Australia's largest listed industrial property fund, Goodman Group, and the Canada Pension Plan Investment Board (CPPIB) have unveiled a $US500 million ($543 million) increase to their equity allocation to Goodman China Logistics Holding (GCLH), with $US400 million contributed by CPPIB and $US100 million by Goodman.

Australia's largest listed industrial property fund, Goodman Group, and the Canada Pension Plan Investment Board (CPPIB) have unveiled a $US500 million ($543 million) increase to their equity allocation to Goodman China Logistics Holding (GCLH), with $US400 million contributed by CPPIB and $US100 million by Goodman.

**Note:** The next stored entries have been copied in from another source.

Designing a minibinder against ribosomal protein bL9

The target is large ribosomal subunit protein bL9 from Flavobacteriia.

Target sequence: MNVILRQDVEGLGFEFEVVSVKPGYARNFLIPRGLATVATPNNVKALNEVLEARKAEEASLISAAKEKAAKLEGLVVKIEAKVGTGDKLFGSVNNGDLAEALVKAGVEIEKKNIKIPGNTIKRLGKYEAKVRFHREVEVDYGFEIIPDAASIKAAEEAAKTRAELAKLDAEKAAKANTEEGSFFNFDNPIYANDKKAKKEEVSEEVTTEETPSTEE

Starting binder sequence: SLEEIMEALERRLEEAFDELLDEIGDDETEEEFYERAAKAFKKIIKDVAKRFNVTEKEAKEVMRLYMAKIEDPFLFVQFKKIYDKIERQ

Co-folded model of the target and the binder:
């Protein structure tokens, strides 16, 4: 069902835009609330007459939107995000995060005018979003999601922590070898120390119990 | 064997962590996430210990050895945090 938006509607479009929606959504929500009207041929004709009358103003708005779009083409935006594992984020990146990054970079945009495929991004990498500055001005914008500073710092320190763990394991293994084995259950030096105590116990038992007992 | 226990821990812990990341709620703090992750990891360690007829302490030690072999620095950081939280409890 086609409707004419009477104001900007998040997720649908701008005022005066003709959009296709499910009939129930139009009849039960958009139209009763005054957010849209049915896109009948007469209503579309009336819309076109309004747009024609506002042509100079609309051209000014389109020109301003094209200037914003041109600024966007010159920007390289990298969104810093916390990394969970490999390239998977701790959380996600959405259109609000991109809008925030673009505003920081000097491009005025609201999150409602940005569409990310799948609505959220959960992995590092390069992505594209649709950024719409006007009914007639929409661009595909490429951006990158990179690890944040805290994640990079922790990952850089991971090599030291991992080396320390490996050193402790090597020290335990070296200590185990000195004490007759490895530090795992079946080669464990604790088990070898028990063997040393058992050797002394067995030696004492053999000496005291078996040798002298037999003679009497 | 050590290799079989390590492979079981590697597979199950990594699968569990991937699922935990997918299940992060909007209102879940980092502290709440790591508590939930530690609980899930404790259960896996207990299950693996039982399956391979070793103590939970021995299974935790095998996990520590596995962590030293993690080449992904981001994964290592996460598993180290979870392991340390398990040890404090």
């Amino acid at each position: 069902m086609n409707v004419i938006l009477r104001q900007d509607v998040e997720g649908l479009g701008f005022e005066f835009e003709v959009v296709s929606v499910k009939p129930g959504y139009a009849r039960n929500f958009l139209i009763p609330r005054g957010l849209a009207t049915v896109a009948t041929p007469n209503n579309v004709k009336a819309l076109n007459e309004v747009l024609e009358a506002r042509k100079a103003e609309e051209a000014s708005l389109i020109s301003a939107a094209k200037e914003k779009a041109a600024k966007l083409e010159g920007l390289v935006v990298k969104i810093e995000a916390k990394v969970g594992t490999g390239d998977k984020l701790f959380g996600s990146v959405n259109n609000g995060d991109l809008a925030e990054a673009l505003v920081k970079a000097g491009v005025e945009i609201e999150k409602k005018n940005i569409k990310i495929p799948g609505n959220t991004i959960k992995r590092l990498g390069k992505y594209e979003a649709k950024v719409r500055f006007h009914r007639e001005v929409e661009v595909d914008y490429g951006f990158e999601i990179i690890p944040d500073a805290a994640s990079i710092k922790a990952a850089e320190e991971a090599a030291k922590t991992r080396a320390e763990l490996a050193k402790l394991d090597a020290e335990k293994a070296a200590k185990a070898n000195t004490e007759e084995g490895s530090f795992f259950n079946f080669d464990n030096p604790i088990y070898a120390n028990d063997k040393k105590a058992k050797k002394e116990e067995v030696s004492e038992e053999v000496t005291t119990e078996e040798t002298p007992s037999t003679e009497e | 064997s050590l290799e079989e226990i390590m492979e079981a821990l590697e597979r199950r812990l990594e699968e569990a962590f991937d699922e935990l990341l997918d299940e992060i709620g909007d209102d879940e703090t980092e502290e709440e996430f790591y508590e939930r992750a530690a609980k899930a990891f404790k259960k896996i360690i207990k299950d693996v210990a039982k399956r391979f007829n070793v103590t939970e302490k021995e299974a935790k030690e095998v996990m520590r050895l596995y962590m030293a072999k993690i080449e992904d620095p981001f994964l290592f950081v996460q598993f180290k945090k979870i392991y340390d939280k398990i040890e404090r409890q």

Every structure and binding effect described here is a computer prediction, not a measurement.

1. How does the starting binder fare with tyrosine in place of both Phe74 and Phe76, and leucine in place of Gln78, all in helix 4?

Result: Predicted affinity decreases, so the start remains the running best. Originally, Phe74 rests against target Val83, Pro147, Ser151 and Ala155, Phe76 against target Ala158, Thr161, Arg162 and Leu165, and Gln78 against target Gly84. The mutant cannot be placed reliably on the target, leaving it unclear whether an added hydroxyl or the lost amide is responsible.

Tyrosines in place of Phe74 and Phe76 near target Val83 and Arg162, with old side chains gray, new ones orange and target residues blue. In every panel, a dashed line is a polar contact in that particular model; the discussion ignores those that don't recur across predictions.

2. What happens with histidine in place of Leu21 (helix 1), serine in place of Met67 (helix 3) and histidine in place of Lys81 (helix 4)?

GCLH was formed in 2009 to invest in high-quality logistics properties in prime locations across mainland China. As of June 30, GCLH had invested in 17 logistics projects in seven Chinese markets including Shanghai, Beijing, Tianjin, Kunshan, Chengdu, Suzhou and Jiaxing. The portfolio has an occupancy rate of 98.2 per cent with a strong customer base.

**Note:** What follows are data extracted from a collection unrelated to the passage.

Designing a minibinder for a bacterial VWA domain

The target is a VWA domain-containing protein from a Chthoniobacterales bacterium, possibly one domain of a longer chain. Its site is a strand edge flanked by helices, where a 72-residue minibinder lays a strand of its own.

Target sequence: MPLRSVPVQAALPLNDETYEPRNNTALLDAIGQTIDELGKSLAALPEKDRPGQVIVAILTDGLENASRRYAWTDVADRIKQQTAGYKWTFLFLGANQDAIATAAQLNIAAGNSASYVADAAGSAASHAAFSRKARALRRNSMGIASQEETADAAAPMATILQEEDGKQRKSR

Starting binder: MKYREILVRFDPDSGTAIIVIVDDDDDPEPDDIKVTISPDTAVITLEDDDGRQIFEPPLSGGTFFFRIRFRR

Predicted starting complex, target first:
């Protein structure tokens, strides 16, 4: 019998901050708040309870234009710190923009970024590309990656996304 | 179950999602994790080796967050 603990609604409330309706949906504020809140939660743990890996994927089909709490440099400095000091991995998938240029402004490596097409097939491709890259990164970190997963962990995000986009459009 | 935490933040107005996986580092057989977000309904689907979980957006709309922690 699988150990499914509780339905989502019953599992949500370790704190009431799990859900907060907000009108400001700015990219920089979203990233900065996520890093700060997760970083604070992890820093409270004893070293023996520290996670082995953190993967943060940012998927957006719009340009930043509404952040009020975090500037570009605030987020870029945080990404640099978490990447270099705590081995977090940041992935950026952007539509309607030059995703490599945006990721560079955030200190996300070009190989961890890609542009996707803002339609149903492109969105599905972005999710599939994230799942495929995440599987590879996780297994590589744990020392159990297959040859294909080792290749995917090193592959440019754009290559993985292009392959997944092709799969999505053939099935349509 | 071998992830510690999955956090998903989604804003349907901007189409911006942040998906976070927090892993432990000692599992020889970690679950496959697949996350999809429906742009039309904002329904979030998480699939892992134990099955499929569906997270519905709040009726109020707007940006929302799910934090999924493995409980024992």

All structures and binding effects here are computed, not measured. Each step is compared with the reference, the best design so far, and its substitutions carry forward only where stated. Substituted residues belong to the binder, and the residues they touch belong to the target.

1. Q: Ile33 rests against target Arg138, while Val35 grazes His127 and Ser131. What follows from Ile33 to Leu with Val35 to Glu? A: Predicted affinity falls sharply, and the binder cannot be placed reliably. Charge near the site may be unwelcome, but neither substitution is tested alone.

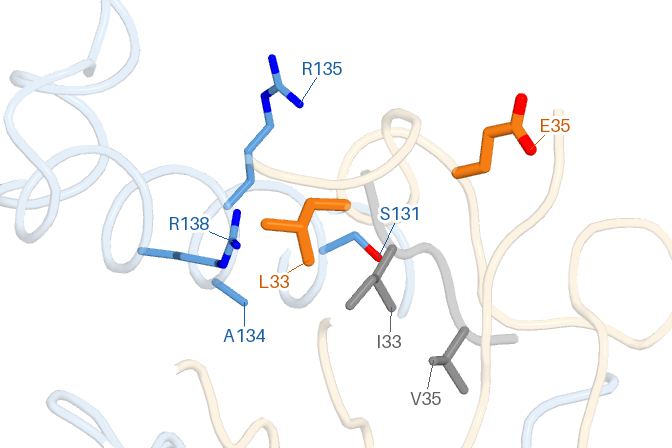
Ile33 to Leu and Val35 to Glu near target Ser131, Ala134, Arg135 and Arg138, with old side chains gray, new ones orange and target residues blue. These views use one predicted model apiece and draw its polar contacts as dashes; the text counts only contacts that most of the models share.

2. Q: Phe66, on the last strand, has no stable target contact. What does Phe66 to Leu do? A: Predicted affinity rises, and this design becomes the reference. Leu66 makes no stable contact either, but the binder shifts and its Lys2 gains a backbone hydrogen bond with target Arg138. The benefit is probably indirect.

Goodman's chief executive Greg Goodman said the increased equity allocation of $US500 million would help to fund the continued growth of the company's China platform through a number of identified development projects for high-quality logistics space in the major Chinese markets.

The increased investment comes as the Asian real estate markets stage a turnaround in growth expectations. Based on forward projects, ratings agency Moody's Investor Services revised the outlook on Japan's real estate industry from negative to stable.

In its latest report on the region, Moody's analysts said the change in the sector outlook reflected the appreciation in the values of commercial properties, and the increasing rents for new office buildings and stable rents for properties such as logistics, retail and residences.

The report said the outlook was stable for both Japanese real estate operating companies (J-REOCs) and Japanese real estate investment trusts (J-REITs). It considered the deleveraging by J-REOCs and Moody's expectation that the debt-to-equity ratios of J-REITs would improve over 12-18 months.

"Furthermore, because the supply for new office space is likely to remain limited for the next two to three years, especially for high-quality and earthquake-resistant buildings, demand for Japan's leasing market for newly constructed office space will be strong. Rental revenues from office space constitute more than 50 per cent of the top-line revenues of J-REITs and J-REOCs," the Moody's report said.

According to Paul Guest, the head of research and strategy, Asia Pacific at LaSalle Investment Management, there is a broad spectrum of capital targeting Asian real estate, with an ongoing structural shift by many Asian institutions into the sector, such as the region's pension funds and sovereign wealth funds.

"In addition, listed real estate has benefited from a variety of new equity raisings and private equity continues to see strong in-flows and active fund-raising," Mr Guest said.

"These shifts in capital allocation, both secular and cyclical, provide a constant, stable demand for institutional grade property across much of the region."